Exercise aim: Comb through the entries for "shown" and pull out each line that holds it.

Stored data:
#####
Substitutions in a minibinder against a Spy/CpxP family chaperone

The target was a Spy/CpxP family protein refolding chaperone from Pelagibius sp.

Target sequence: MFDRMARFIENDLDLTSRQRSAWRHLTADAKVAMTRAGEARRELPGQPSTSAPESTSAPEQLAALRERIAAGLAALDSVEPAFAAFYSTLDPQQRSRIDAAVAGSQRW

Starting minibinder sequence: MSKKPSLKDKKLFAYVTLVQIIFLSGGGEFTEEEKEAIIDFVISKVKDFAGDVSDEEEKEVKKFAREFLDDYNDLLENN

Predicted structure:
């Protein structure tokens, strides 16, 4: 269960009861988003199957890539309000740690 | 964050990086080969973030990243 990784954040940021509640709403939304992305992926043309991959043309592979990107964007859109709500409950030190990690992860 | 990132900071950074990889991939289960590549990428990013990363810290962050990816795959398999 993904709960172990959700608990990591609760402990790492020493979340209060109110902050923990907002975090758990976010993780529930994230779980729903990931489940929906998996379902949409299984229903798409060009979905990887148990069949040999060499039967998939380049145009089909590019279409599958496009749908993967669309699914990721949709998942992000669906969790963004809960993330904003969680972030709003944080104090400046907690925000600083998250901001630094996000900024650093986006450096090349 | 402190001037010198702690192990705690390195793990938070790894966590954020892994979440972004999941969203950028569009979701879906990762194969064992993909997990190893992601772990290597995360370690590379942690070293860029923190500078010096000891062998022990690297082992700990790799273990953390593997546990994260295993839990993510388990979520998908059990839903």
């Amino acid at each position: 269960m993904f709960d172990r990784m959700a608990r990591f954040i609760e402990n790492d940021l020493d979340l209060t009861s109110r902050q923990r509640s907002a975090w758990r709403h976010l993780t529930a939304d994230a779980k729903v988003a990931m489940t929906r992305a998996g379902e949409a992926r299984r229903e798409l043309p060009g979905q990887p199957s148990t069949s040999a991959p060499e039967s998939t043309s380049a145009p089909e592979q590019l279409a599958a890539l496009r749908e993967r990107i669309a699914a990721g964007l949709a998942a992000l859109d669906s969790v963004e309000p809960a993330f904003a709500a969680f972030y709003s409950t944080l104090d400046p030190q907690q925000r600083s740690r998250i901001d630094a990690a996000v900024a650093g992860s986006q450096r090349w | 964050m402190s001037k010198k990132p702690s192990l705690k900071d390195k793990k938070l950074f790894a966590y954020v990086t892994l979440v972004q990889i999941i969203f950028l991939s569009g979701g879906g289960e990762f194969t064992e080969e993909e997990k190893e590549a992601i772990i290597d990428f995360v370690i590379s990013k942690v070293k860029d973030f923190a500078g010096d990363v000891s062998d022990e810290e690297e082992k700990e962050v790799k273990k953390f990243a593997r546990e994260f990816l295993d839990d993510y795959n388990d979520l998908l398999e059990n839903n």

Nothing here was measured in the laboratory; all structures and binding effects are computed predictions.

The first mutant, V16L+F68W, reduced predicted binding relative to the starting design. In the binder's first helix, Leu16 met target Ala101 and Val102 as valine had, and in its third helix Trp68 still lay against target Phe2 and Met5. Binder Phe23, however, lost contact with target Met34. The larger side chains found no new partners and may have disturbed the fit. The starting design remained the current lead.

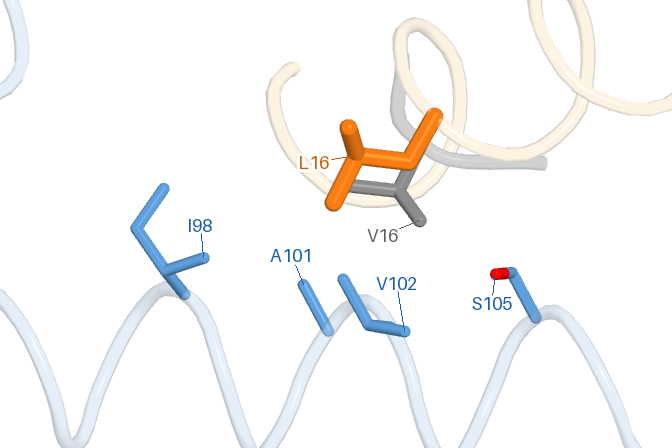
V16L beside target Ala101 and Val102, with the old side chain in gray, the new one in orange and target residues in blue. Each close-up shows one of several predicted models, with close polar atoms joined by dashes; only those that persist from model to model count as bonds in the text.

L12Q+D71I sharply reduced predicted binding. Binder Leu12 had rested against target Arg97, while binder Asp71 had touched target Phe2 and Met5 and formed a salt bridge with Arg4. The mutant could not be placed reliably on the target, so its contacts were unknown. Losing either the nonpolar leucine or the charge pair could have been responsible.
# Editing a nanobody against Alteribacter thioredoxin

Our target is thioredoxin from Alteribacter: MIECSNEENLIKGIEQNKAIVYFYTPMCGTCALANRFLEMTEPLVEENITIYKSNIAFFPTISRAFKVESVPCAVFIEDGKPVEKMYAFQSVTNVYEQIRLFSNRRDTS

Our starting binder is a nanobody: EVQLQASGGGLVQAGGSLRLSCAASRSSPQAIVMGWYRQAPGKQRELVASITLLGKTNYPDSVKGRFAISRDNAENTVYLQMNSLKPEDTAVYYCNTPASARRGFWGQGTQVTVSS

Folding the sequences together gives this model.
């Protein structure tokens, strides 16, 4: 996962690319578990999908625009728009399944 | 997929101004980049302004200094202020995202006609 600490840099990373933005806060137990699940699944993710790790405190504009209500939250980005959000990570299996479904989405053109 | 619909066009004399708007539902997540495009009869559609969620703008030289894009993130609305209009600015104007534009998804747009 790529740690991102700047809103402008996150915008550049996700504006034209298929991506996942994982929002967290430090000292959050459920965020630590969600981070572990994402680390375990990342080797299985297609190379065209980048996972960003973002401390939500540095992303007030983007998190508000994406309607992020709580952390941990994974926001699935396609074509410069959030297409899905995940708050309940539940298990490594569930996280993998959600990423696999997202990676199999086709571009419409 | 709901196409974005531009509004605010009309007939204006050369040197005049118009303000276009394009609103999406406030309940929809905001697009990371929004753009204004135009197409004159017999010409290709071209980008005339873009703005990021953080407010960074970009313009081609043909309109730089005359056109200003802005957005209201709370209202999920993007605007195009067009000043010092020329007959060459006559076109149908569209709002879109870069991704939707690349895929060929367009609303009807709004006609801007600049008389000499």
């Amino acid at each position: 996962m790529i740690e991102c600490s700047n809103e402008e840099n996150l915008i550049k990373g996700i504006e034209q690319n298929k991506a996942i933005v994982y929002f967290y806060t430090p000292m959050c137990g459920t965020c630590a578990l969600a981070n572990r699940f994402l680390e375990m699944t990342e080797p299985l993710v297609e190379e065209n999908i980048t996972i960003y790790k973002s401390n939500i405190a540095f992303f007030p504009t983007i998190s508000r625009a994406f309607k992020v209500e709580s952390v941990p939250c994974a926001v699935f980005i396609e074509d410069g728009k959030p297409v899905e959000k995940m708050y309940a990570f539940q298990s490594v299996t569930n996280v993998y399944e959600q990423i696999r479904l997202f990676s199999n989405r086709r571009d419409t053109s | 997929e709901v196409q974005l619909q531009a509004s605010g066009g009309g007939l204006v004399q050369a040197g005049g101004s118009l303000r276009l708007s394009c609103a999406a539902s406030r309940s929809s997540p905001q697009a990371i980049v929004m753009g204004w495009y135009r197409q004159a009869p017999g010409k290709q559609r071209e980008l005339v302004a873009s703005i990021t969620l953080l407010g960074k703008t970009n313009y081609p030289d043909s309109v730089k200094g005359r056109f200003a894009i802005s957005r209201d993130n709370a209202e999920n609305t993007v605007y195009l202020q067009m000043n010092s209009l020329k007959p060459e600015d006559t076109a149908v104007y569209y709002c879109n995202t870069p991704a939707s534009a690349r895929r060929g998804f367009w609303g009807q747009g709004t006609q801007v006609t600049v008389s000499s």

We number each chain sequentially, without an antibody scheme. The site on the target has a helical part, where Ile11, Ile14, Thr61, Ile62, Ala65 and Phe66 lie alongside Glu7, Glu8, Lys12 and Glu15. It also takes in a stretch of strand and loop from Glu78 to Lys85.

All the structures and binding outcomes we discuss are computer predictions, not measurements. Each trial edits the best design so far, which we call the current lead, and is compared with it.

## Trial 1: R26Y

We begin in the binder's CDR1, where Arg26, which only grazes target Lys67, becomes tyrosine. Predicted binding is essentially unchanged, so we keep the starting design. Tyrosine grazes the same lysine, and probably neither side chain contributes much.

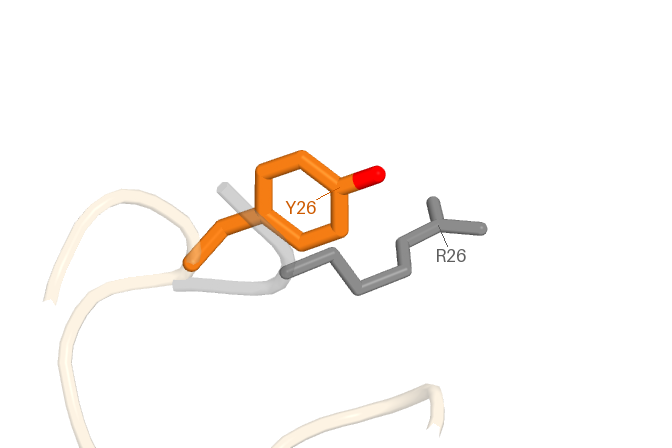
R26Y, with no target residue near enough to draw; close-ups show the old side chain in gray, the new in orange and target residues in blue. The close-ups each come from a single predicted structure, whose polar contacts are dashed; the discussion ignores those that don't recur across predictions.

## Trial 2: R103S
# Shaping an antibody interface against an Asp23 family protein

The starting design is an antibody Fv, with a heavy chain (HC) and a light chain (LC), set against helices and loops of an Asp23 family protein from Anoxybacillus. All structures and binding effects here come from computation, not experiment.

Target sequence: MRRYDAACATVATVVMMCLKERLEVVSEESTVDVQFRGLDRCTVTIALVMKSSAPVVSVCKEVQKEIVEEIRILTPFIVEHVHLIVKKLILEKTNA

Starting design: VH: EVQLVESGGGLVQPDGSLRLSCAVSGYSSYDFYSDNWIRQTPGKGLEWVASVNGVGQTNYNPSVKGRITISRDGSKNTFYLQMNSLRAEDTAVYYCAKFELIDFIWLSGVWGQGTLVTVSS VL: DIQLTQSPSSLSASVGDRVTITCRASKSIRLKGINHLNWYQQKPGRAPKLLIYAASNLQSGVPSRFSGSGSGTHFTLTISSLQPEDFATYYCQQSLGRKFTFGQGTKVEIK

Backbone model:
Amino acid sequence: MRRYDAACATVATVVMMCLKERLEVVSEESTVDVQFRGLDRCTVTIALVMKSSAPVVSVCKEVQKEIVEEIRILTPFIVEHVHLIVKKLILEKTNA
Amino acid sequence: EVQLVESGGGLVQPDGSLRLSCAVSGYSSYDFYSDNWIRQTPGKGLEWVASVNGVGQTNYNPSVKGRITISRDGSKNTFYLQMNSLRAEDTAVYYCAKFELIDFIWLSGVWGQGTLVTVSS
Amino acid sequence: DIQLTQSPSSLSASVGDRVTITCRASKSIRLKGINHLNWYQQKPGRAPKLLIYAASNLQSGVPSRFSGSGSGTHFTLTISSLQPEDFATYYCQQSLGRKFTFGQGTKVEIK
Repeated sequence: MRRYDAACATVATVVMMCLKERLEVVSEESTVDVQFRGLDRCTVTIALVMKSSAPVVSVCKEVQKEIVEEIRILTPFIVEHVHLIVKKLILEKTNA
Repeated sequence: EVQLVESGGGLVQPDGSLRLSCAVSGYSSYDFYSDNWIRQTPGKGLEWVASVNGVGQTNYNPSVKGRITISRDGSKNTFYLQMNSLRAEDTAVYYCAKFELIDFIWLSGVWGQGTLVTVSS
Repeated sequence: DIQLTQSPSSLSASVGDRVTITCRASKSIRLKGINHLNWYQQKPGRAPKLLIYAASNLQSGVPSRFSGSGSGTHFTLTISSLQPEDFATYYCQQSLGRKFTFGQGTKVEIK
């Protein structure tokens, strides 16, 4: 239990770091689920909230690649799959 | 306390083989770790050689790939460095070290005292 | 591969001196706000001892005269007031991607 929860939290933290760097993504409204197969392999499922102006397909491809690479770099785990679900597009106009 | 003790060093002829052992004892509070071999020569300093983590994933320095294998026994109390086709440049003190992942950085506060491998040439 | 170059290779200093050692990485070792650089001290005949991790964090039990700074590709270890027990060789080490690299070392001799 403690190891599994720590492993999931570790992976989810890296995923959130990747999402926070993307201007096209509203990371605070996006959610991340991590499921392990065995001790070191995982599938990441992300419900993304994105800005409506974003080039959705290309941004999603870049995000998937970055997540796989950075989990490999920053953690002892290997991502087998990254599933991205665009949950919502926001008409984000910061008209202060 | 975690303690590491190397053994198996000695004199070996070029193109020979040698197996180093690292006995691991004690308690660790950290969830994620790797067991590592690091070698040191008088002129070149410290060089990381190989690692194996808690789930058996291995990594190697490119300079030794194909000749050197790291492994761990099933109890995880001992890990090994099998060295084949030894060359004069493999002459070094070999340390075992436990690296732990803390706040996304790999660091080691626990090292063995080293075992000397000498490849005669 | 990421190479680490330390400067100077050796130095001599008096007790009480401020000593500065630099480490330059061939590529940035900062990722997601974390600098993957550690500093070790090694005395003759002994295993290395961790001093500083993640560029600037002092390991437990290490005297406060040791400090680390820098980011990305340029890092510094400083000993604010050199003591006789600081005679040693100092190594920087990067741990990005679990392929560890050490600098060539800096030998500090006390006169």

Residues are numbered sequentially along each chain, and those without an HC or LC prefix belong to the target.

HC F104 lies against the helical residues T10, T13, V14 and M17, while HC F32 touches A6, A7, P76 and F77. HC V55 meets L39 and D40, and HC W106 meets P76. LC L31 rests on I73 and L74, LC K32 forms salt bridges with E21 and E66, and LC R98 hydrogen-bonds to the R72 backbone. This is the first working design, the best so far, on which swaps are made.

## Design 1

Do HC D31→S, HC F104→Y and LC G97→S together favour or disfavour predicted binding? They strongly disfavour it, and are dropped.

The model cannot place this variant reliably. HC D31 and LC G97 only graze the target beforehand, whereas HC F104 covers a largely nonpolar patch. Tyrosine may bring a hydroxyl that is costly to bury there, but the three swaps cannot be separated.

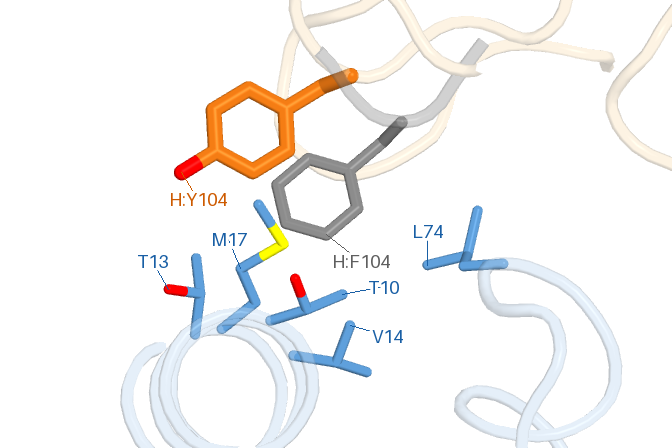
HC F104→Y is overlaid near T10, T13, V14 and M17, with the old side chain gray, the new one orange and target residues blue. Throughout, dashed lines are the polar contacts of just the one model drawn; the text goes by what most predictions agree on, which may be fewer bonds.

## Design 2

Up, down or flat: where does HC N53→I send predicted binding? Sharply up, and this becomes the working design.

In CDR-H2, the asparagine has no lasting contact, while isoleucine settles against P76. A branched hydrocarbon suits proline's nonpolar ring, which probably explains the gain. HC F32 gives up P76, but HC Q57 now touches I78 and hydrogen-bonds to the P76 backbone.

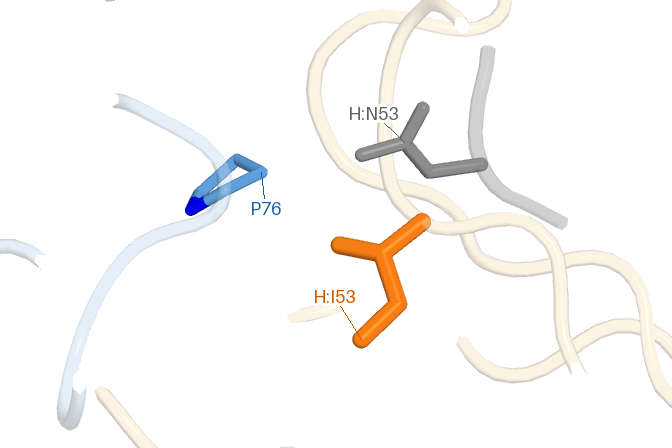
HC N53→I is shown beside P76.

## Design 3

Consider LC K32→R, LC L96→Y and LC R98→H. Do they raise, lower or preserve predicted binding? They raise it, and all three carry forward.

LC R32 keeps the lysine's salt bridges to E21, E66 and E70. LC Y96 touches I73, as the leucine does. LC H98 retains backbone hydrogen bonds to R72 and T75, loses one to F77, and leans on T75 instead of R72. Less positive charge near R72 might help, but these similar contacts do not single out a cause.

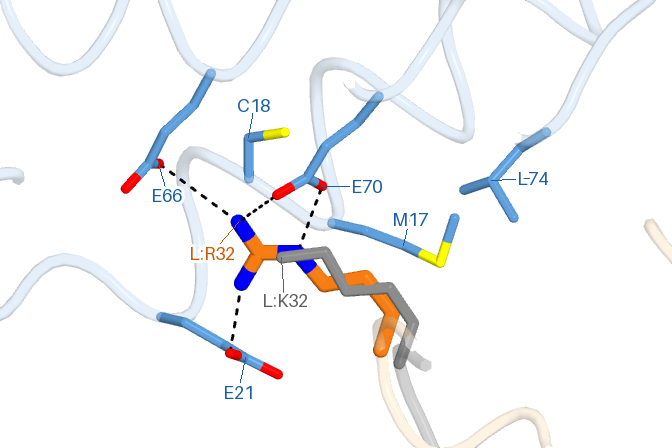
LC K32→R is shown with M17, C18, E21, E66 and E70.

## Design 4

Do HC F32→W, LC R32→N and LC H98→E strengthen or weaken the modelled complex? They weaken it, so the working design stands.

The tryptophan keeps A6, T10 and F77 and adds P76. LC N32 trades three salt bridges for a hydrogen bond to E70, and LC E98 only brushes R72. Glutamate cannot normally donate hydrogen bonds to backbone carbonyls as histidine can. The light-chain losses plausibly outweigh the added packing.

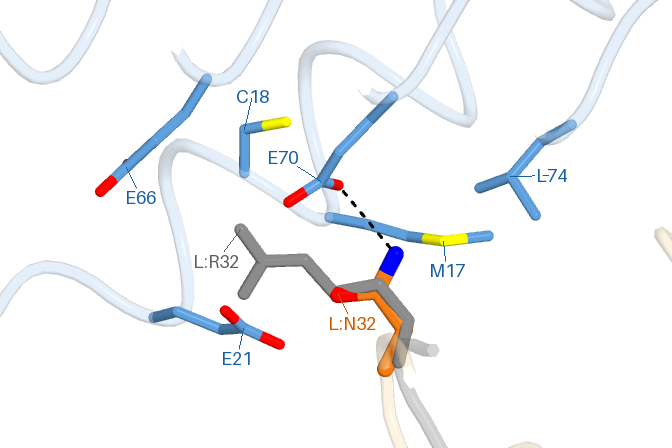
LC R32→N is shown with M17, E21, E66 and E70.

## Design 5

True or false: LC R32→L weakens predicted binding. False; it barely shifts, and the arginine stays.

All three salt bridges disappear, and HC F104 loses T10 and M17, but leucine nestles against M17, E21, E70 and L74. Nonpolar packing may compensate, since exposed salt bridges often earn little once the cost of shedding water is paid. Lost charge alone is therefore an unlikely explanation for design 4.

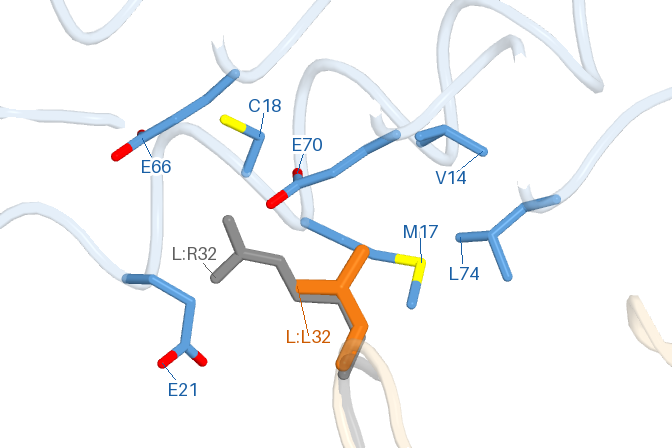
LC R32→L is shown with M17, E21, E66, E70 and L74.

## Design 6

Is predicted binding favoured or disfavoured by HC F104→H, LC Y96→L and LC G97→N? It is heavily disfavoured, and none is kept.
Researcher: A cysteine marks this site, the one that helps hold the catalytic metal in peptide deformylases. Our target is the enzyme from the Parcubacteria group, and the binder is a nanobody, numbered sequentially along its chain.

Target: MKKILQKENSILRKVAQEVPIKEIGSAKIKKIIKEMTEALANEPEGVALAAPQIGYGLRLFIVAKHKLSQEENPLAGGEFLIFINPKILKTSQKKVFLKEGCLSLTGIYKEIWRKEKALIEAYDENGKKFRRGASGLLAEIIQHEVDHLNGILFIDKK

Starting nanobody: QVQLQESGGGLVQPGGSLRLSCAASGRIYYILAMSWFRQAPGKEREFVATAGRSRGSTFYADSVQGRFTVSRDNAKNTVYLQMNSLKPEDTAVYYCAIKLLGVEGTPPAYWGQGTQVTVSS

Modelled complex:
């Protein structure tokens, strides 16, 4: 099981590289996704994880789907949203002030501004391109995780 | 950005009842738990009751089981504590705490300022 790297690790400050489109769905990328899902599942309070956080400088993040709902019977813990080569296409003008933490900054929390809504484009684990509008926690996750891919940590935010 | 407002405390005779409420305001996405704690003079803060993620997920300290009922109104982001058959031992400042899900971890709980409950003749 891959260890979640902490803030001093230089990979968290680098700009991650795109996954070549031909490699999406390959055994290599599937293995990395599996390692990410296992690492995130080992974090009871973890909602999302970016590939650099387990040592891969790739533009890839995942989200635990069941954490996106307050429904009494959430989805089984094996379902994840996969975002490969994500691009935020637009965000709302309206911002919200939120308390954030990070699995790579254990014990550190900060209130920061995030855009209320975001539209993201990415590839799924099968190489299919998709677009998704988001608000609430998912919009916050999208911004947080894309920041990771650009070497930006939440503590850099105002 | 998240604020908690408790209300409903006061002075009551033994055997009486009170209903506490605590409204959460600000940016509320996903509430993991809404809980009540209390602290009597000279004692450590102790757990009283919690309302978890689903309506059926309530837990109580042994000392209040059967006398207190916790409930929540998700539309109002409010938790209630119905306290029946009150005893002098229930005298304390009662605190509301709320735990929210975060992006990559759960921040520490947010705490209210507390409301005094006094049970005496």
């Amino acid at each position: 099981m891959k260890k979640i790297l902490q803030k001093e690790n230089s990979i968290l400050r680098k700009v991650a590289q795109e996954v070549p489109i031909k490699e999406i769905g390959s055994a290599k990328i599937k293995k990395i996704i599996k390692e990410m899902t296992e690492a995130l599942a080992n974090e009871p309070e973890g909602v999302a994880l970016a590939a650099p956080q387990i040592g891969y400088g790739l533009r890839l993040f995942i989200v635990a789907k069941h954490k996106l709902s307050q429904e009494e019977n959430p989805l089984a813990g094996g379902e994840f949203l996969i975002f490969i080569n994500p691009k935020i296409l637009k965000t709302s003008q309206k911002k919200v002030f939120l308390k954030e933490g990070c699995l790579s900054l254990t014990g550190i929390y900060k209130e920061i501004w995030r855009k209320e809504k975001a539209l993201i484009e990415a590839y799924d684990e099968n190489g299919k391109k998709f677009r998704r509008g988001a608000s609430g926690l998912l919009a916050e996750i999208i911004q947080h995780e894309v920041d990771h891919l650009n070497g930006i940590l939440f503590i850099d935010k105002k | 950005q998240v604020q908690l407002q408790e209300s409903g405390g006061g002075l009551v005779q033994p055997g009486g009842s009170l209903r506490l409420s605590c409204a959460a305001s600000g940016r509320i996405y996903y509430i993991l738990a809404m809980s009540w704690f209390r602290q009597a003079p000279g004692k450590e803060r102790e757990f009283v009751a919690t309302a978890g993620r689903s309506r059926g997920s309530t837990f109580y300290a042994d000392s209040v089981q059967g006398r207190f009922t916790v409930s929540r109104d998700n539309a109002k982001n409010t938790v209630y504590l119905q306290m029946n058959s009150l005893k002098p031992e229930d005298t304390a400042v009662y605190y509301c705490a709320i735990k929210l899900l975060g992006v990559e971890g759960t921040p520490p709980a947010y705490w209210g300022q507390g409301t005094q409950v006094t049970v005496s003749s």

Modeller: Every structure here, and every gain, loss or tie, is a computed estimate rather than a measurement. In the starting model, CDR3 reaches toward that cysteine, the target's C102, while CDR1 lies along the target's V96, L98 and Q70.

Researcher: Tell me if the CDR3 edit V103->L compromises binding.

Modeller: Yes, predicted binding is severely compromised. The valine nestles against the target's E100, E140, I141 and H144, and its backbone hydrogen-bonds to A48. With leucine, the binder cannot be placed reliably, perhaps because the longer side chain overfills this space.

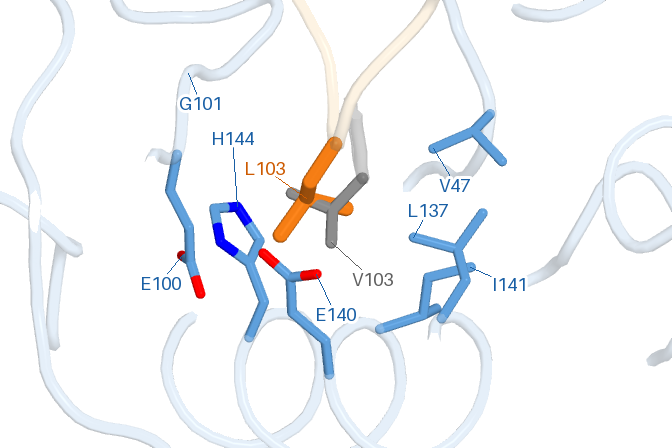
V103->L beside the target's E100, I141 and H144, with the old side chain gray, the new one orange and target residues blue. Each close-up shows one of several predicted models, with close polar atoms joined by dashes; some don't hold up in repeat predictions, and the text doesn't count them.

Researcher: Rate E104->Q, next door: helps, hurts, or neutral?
#####
Response area:
HC N53→I is shown beside P76.
LC K32→R is shown with M17, C18, E21, E66 and E70.
LC R32→N is shown with M17, E21, E66 and E70.
LC R32→L is shown with M17, E21, E66, E70 and L74.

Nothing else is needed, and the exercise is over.